My research goal is to understand the role of sphingolipid metabolism and signaling in physiology and diseases and to improve the methods to treat genetic disorders of sphingolipid metabolism.

Current Research

Sphingolipids are essential components of cell membrane and its metabolite sphingosine-1-phosphate (S1P) functions as a signaling molecule through G-protein coupled receptors of S1P (S1PR1-5). Cells constantly maintain the sphingolipid levels by a series of metabolic chemical reactions. Aberrant sphingolipid metabolism and signaling cause various diseases and developmental abnormalities and there is no cure at present.

As research tools, I create mouse and cultured cell models of sphingolipid metabolic disorders and reporter system that enables detecting S1PR activation. Genetically engineered models allow us to dissect the role of sphingolipid metabolism and signaling.
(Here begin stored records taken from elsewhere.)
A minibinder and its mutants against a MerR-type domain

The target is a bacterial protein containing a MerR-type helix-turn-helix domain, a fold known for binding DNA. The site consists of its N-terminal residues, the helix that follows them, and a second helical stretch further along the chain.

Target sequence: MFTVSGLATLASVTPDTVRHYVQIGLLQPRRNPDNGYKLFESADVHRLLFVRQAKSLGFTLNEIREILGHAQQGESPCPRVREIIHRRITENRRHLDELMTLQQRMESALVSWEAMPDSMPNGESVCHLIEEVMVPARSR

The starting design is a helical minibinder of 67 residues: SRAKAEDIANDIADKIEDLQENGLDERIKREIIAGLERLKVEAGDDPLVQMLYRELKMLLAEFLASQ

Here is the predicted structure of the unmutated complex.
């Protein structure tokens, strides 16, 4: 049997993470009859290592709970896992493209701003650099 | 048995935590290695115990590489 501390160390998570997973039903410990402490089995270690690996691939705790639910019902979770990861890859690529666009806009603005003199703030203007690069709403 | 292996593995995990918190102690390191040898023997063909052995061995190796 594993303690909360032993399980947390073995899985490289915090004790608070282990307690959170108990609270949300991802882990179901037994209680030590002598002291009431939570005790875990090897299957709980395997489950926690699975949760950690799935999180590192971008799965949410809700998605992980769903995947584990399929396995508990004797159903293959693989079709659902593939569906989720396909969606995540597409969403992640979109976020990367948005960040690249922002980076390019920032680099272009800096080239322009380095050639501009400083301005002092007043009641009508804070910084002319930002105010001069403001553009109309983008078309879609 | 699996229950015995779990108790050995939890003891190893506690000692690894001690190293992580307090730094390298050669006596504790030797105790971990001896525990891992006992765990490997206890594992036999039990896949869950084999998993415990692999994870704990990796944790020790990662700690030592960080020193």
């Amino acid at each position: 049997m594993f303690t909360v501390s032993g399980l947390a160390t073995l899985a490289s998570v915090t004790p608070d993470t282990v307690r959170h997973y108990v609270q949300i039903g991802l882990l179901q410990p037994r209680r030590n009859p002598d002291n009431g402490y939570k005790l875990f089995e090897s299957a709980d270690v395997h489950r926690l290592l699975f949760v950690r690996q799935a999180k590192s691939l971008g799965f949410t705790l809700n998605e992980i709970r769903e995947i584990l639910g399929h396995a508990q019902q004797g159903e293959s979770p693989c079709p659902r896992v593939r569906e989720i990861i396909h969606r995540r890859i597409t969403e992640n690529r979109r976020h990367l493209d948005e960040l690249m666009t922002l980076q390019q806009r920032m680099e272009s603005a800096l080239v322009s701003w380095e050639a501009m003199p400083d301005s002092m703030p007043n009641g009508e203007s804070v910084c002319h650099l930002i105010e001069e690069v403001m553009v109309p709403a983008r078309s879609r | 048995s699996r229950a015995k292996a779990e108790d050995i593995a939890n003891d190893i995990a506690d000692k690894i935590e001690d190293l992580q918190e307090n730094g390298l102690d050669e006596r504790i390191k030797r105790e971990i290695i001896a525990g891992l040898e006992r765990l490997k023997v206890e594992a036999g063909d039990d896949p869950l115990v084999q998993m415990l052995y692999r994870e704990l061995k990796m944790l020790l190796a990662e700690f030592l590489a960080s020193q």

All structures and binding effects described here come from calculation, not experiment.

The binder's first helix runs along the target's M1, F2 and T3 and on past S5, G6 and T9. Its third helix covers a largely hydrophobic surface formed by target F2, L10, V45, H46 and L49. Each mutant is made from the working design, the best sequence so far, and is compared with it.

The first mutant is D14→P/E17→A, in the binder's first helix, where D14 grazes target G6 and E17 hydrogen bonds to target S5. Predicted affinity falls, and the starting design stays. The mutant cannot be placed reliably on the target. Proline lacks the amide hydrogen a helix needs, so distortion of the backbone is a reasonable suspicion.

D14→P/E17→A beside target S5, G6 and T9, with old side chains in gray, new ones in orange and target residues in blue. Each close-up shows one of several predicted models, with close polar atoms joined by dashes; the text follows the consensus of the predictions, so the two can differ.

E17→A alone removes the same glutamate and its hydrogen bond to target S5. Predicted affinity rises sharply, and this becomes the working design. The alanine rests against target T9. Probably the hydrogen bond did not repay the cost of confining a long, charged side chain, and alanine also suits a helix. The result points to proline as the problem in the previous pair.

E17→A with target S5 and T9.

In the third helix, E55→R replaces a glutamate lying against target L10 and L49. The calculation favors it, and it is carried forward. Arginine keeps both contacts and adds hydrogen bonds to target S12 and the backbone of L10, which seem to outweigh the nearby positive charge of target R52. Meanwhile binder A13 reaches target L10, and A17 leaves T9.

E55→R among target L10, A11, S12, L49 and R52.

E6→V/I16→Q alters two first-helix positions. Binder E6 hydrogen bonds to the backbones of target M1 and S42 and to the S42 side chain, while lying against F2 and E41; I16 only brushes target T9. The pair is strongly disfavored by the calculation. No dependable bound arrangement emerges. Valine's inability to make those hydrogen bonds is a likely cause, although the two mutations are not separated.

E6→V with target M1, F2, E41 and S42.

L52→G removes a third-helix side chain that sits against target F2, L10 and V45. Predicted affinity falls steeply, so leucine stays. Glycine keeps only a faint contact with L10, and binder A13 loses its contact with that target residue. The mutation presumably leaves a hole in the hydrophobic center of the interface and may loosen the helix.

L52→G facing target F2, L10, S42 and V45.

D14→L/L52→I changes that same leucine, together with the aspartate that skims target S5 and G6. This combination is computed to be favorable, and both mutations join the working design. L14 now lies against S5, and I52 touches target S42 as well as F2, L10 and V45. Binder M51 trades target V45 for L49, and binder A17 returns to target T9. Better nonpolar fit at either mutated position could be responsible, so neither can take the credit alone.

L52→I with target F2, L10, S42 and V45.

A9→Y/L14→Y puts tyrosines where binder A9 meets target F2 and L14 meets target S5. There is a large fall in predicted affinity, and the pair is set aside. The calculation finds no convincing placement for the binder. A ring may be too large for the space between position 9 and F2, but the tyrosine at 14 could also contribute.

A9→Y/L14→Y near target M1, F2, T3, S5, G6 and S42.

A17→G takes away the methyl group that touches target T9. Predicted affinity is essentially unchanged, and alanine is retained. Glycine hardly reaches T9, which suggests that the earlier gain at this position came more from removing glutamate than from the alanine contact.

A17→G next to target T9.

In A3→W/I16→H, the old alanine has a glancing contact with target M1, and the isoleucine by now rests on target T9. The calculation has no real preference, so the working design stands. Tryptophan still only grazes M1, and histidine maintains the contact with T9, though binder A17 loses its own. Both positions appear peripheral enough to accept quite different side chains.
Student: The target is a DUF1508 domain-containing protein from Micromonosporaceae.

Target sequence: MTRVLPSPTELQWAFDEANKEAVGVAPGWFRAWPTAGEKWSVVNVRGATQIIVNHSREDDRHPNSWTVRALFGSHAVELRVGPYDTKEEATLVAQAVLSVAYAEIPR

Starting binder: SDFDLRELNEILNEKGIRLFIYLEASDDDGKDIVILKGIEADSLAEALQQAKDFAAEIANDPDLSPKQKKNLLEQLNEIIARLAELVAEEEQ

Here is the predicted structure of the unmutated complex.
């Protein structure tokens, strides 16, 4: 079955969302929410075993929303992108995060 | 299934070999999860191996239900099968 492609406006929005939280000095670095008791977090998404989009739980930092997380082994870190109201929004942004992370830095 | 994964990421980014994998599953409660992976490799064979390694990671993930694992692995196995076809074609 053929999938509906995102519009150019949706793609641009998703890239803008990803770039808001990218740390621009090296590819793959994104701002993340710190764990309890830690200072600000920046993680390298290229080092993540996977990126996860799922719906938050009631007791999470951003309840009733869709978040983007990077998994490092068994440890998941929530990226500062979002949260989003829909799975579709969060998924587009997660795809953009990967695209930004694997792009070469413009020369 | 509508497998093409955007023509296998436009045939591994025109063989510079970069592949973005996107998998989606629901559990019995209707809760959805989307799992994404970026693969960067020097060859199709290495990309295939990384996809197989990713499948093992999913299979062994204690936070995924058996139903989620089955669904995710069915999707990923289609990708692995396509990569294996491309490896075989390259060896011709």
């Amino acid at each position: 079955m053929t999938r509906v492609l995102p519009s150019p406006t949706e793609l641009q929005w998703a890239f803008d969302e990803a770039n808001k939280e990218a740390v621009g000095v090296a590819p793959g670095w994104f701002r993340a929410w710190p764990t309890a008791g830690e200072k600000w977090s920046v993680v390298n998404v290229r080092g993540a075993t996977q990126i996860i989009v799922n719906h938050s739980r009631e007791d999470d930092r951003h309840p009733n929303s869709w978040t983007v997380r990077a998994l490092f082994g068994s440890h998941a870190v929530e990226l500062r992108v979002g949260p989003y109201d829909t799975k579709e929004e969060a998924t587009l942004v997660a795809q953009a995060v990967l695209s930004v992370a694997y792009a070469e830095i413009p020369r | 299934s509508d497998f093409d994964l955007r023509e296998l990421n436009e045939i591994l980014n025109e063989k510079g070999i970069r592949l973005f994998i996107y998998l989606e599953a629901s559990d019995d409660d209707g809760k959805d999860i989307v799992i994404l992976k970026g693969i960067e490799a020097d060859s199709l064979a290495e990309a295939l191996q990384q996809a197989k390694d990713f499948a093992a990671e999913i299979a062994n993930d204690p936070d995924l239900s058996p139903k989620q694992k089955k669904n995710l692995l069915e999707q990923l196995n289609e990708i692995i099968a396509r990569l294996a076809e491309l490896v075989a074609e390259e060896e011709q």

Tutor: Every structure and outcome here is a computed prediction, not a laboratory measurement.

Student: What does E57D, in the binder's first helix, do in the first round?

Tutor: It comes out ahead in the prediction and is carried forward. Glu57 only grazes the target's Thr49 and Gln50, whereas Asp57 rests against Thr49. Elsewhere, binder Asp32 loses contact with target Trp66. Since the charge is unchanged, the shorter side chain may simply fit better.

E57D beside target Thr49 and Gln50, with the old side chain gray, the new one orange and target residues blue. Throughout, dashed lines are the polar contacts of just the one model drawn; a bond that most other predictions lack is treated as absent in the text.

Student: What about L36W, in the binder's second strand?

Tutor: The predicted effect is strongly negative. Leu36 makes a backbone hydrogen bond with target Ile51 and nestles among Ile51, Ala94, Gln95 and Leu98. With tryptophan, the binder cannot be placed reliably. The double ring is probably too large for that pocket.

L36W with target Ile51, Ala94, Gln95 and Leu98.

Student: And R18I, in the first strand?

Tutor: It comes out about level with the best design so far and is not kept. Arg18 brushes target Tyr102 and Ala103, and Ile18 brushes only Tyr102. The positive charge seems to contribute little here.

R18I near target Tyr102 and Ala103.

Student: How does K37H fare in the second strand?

Gene therapy is a promising treatment for hereditary diseases. I aim to correct genetic mutation in disease mouse models by gene therapies and improve the method to treat sphingolipid metabolic disorders.

Select Publications

Identification of two lipid phosphatases that regulate sphingosine-1-phosphate cellular uptake and recycling.
Kono M, Hoachlander-Hobby LE, Majumder S, Schwartz R, Byrnes C, Zhu H, Proia RL.
J Lipid Res (2022 Jun) 63:100225. Abstract/Full Text
Endothelial S1P(1) Signaling Counteracts Infarct Expansion in Ischemic Stroke.
Nitzsche A, Poittevin M, Benarab A, Bonnin P, Faraco G, Uchida H, Favre J, Garcia-Bonilla L, Garcia MCL, Léger PL, Thérond P, Mathivet T, Autret G, Baudrie V, Couty L, Kono M, Chevallier A, Niazi H, Tharaux PL, Chun J, Schwab SR, Eichmann A, Tavitian B, Proia RL, Charriaut-Marlangue C, Sanchez T, Kubis N, Henrion D, Iadecola C, Hla T, Camerer E.
Circ Res (2021 Feb 5) 128:363-382. Abstract/Full Text
View More Publications

Research in Plain Language

My research focuses on understanding the function of sphingolipid metabolism and signaling in normal and disease conditions by using genetically engineered model mice and cells. We also use these models to devise methods to treat sphingolipid metabolic disorders.